Recorded data
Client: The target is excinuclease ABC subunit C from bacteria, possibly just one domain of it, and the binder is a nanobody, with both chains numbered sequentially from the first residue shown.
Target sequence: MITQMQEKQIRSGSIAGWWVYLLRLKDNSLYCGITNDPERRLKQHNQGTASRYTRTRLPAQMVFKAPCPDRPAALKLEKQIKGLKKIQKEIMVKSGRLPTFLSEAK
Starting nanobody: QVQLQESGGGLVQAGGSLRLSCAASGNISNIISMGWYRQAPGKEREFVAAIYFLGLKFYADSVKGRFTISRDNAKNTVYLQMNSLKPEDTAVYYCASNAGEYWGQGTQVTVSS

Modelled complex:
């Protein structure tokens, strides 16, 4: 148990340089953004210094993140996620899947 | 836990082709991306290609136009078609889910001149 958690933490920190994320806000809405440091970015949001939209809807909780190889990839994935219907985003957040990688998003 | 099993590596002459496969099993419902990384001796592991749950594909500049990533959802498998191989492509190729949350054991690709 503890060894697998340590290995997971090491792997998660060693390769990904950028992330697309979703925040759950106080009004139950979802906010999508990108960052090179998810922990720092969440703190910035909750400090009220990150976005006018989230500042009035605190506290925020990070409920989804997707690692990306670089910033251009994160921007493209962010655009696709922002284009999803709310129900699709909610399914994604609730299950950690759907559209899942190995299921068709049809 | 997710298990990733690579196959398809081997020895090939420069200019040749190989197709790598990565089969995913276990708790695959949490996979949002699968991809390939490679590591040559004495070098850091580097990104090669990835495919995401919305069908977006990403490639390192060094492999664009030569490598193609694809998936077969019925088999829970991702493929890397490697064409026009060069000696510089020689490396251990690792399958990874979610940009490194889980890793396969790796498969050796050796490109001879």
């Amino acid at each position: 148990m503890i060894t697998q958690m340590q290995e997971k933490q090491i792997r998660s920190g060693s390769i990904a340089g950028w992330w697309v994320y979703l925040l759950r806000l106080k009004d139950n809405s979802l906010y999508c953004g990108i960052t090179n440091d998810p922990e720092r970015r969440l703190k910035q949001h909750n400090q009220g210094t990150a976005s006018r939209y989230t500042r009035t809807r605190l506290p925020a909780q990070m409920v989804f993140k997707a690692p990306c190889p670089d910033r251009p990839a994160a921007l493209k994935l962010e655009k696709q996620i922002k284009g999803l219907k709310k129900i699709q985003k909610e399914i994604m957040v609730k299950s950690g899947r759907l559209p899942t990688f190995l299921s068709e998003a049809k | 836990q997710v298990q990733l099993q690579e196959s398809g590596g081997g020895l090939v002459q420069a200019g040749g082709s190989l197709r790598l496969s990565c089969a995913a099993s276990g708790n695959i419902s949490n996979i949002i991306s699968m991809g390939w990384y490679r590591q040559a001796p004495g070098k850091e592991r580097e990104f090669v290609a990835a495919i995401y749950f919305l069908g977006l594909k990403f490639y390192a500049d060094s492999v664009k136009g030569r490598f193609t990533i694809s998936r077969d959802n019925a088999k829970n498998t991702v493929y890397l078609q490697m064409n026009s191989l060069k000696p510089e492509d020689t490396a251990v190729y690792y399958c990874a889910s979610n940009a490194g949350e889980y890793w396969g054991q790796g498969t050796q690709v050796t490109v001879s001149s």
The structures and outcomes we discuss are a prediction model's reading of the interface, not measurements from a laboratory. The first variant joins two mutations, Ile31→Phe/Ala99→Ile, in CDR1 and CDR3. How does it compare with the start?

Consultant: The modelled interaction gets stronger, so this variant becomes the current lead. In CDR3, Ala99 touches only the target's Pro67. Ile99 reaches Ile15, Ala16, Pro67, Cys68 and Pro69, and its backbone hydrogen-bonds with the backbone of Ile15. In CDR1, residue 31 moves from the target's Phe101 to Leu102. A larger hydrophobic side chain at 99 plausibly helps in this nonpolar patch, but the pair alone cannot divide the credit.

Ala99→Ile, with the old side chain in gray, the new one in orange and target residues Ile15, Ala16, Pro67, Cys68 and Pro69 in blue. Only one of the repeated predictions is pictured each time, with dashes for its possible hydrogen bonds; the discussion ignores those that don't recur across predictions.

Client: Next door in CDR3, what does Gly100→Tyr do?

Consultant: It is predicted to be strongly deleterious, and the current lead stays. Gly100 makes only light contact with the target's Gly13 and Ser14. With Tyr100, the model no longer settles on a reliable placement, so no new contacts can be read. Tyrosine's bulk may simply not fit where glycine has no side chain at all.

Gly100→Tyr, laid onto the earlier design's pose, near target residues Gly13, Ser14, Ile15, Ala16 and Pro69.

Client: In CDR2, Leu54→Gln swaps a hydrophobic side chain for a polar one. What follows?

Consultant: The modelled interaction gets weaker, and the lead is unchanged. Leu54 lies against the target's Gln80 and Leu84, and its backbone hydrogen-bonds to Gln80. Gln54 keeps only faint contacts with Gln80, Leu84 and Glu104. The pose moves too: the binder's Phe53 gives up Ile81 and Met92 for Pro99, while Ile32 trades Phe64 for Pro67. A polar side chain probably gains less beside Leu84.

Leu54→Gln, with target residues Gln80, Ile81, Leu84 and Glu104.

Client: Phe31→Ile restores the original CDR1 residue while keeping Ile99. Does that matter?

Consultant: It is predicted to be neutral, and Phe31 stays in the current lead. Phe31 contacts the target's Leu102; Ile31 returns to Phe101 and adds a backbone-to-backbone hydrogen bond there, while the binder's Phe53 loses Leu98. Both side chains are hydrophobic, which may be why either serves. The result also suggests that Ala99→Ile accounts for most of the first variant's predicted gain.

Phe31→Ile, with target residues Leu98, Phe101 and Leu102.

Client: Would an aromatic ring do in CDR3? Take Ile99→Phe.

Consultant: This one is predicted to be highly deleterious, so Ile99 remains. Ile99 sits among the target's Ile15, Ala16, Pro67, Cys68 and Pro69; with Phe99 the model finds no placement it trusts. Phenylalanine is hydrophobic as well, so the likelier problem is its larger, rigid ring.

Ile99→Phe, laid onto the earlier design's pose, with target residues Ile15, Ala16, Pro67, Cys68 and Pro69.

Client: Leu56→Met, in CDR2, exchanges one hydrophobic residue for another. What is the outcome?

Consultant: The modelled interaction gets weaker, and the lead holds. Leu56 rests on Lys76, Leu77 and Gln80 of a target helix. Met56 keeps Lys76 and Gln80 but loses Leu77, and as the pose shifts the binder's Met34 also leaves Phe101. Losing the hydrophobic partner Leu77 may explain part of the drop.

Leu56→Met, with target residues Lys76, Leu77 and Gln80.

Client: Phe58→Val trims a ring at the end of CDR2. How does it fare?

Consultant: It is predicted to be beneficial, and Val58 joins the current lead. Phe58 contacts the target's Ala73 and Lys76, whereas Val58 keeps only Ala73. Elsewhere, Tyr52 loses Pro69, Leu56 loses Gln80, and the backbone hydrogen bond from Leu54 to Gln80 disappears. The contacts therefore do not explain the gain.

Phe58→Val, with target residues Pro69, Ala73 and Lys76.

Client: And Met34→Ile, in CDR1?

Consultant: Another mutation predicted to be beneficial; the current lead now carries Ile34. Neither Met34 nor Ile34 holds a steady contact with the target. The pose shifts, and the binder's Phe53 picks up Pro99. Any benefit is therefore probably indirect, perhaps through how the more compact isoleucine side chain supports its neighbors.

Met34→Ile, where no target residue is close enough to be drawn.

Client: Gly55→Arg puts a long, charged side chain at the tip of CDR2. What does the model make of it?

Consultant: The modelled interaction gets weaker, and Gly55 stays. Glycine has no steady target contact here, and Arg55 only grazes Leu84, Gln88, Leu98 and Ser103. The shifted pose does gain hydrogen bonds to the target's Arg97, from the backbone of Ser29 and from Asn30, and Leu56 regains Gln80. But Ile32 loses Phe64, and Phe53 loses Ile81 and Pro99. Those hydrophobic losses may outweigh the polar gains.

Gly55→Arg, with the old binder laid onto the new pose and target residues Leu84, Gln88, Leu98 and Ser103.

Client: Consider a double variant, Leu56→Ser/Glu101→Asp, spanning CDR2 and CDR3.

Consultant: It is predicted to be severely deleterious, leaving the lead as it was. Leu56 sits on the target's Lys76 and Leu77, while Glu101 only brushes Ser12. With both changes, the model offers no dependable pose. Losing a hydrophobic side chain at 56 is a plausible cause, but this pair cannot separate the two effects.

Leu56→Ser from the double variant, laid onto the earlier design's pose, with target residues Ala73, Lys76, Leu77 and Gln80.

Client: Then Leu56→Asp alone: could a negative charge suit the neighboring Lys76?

● **What needs to be done**
Report the lines above that have the word "laid" in them.

● **Exercise result**
Gly100→Tyr, laid onto the earlier design's pose, near target residues Gly13, Ser14, Ile15, Ala16 and Pro69.
Ile99→Phe, laid onto the earlier design's pose, with target residues Ile15, Ala16, Pro67, Cys68 and Pro69.
Gly55→Arg, with the old binder laid onto the new pose and target residues Leu84, Gln88, Leu98 and Ser103.
Leu56→Ser from the double variant, laid onto the earlier design's pose, with target residues Ala73, Lys76, Leu77 and Gln80.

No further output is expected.